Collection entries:
┌────────

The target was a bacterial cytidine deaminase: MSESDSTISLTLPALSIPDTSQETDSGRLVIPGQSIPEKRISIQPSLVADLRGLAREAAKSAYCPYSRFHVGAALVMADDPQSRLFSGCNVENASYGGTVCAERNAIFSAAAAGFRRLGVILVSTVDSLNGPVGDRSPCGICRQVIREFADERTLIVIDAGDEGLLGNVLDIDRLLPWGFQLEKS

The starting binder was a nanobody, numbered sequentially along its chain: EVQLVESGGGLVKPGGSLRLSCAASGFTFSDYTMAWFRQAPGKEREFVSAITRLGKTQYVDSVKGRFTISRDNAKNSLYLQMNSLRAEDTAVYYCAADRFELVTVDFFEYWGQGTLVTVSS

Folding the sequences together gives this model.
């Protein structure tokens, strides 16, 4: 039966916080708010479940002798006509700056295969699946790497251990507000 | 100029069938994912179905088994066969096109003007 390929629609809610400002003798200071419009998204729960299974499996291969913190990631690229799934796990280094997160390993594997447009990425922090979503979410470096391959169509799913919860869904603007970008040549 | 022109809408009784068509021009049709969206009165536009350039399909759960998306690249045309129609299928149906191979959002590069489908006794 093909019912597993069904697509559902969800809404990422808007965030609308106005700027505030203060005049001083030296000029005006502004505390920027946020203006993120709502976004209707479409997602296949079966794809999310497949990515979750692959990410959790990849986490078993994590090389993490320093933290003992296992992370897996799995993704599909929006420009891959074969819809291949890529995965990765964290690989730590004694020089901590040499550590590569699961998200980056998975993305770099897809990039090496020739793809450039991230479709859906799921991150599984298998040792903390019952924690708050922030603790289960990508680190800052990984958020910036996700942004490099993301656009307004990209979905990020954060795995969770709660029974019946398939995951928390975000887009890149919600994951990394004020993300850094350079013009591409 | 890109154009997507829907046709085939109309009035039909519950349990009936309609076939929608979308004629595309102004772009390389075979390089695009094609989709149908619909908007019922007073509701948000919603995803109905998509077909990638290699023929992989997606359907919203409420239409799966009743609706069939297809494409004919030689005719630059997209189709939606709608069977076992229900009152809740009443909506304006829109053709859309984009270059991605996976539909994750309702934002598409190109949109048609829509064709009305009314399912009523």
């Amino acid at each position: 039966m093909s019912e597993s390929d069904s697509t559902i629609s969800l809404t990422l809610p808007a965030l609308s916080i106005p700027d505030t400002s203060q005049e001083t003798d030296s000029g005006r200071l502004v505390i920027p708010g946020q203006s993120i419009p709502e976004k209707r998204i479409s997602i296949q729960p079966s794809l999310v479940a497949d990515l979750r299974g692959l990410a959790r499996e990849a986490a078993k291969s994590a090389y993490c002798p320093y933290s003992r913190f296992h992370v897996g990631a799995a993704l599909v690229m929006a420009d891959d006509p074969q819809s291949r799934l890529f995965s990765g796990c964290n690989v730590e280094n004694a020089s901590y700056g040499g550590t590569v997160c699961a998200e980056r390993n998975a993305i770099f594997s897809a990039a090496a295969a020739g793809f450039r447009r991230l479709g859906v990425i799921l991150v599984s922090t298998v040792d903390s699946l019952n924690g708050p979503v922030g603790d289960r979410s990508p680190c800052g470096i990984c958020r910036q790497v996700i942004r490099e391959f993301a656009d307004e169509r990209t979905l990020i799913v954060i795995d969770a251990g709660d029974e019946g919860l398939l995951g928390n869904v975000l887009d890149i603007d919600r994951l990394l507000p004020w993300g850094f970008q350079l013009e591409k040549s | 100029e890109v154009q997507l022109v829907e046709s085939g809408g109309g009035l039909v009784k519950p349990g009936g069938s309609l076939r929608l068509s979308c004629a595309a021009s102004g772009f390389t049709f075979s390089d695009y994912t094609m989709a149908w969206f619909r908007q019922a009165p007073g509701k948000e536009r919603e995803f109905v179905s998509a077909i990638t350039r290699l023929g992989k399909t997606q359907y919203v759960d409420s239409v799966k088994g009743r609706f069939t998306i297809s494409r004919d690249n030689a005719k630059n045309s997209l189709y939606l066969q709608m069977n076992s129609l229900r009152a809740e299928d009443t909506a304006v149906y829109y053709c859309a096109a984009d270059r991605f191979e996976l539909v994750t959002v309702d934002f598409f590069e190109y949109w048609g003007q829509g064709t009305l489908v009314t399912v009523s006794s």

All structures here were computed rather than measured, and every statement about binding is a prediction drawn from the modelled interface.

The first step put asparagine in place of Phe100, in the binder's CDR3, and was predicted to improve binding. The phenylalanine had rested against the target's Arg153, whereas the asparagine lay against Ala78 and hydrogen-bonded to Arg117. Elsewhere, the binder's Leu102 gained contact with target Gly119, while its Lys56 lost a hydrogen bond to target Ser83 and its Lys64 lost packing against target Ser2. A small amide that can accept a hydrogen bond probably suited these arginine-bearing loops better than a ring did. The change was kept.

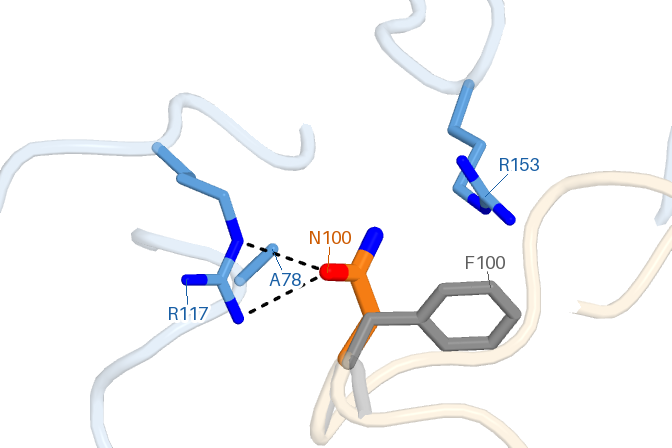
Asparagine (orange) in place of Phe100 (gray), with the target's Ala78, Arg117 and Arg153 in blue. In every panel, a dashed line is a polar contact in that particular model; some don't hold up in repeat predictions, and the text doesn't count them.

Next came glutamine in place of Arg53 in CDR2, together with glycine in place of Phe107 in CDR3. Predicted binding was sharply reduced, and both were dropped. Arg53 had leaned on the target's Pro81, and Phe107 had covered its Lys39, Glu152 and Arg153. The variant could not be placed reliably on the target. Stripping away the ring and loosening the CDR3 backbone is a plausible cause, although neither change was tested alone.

└────────

PROBLEM TO SOLVE: Reproduce the data above verbatim, minus any images.

RESULT:
The target was a bacterial cytidine deaminase: MSESDSTISLTLPALSIPDTSQETDSGRLVIPGQSIPEKRISIQPSLVADLRGLAREAAKSAYCPYSRFHVGAALVMADDPQSRLFSGCNVENASYGGTVCAERNAIFSAAAAGFRRLGVILVSTVDSLNGPVGDRSPCGICRQVIREFADERTLIVIDAGDEGLLGNVLDIDRLLPWGFQLEKS

The starting binder was a nanobody, numbered sequentially along its chain: EVQLVESGGGLVKPGGSLRLSCAASGFTFSDYTMAWFRQAPGKEREFVSAITRLGKTQYVDSVKGRFTISRDNAKNSLYLQMNSLRAEDTAVYYCAADRFELVTVDFFEYWGQGTLVTVSS

Folding the sequences together gives this model.
């Protein structure tokens, strides 16, 4: 039966916080708010479940002798006509700056295969699946790497251990507000 | 100029069938994912179905088994066969096109003007 390929629609809610400002003798200071419009998204729960299974499996291969913190990631690229799934796990280094997160390993594997447009990425922090979503979410470096391959169509799913919860869904603007970008040549 | 022109809408009784068509021009049709969206009165536009350039399909759960998306690249045309129609299928149906191979959002590069489908006794 093909019912597993069904697509559902969800809404990422808007965030609308106005700027505030203060005049001083030296000029005006502004505390920027946020203006993120709502976004209707479409997602296949079966794809999310497949990515979750692959990410959790990849986490078993994590090389993490320093933290003992296992992370897996799995993704599909929006420009891959074969819809291949890529995965990765964290690989730590004694020089901590040499550590590569699961998200980056998975993305770099897809990039090496020739793809450039991230479709859906799921991150599984298998040792903390019952924690708050922030603790289960990508680190800052990984958020910036996700942004490099993301656009307004990209979905990020954060795995969770709660029974019946398939995951928390975000887009890149919600994951990394004020993300850094350079013009591409 | 890109154009997507829907046709085939109309009035039909519950349990009936309609076939929608979308004629595309102004772009390389075979390089695009094609989709149908619909908007019922007073509701948000919603995803109905998509077909990638290699023929992989997606359907919203409420239409799966009743609706069939297809494409004919030689005719630059997209189709939606709608069977076992229900009152809740009443909506304006829109053709859309984009270059991605996976539909994750309702934002598409190109949109048609829509064709009305009314399912009523």
């Amino acid at each position: 039966m093909s019912e597993s390929d069904s697509t559902i629609s969800l809404t990422l809610p808007a965030l609308s916080i106005p700027d505030t400002s203060q005049e001083t003798d030296s000029g005006r200071l502004v505390i920027p708010g946020q203006s993120i419009p709502e976004k209707r998204i479409s997602i296949q729960p079966s794809l999310v479940a497949d990515l979750r299974g692959l990410a959790r499996e990849a986490a078993k291969s994590a090389y993490c002798p320093y933290s003992r913190f296992h992370v897996g990631a799995a993704l599909v690229m929006a420009d891959d006509p074969q819809s291949r799934l890529f995965s990765g796990c964290n690989v730590e280094n004694a020089s901590y700056g040499g550590t590569v997160c699961a998200e980056r390993n998975a993305i770099f594997s897809a990039a090496a295969a020739g793809f450039r447009r991230l479709g859906v990425i799921l991150v599984s922090t298998v040792d903390s699946l019952n924690g708050p979503v922030g603790d289960r979410s990508p680190c800052g470096i990984c958020r910036q790497v996700i942004r490099e391959f993301a656009d307004e169509r990209t979905l990020i799913v954060i795995d969770a251990g709660d029974e019946g919860l398939l995951g928390n869904v975000l887009d890149i603007d919600r994951l990394l507000p004020w993300g850094f970008q350079l013009e591409k040549s | 100029e890109v154009q997507l022109v829907e046709s085939g809408g109309g009035l039909v009784k519950p349990g009936g069938s309609l076939r929608l068509s979308c004629a595309a021009s102004g772009f390389t049709f075979s390089d695009y994912t094609m989709a149908w969206f619909r908007q019922a009165p007073g509701k948000e536009r919603e995803f109905v179905s998509a077909i990638t350039r290699l023929g992989k399909t997606q359907y919203v759960d409420s239409v799966k088994g009743r609706f069939t998306i297809s494409r004919d690249n030689a005719k630059n045309s997209l189709y939606l066969q709608m069977n076992s129609l229900r009152a809740e299928d009443t909506a304006v149906y829109y053709c859309a096109a984009d270059r991605f191979e996976l539909v994750t959002v309702d934002f598409f590069e190109y949109w048609g003007q829509g064709t009305l489908v009314t399912v009523s006794s």

All structures here were computed rather than measured, and every statement about binding is a prediction drawn from the modelled interface.

The first step put asparagine in place of Phe100, in the binder's CDR3, and was predicted to improve binding. The phenylalanine had rested against the target's Arg153, whereas the asparagine lay against Ala78 and hydrogen-bonded to Arg117. Elsewhere, the binder's Leu102 gained contact with target Gly119, while its Lys56 lost a hydrogen bond to target Ser83 and its Lys64 lost packing against target Ser2. A small amide that can accept a hydrogen bond probably suited these arginine-bearing loops better than a ring did. The change was kept.

Asparagine (orange) in place of Phe100 (gray), with the target's Ala78, Arg117 and Arg153 in blue. In every panel, a dashed line is a polar contact in that particular model; some don't hold up in repeat predictions, and the text doesn't count them.

Next came glutamine in place of Arg53 in CDR2, together with glycine in place of Phe107 in CDR3. Predicted binding was sharply reduced, and both were dropped. Arg53 had leaned on the target's Pro81, and Phe107 had covered its Lys39, Glu152 and Arg153. The variant could not be placed reliably on the target. Stripping away the ring and loosening the CDR3 backbone is a plausible cause, although neither change was tested alone.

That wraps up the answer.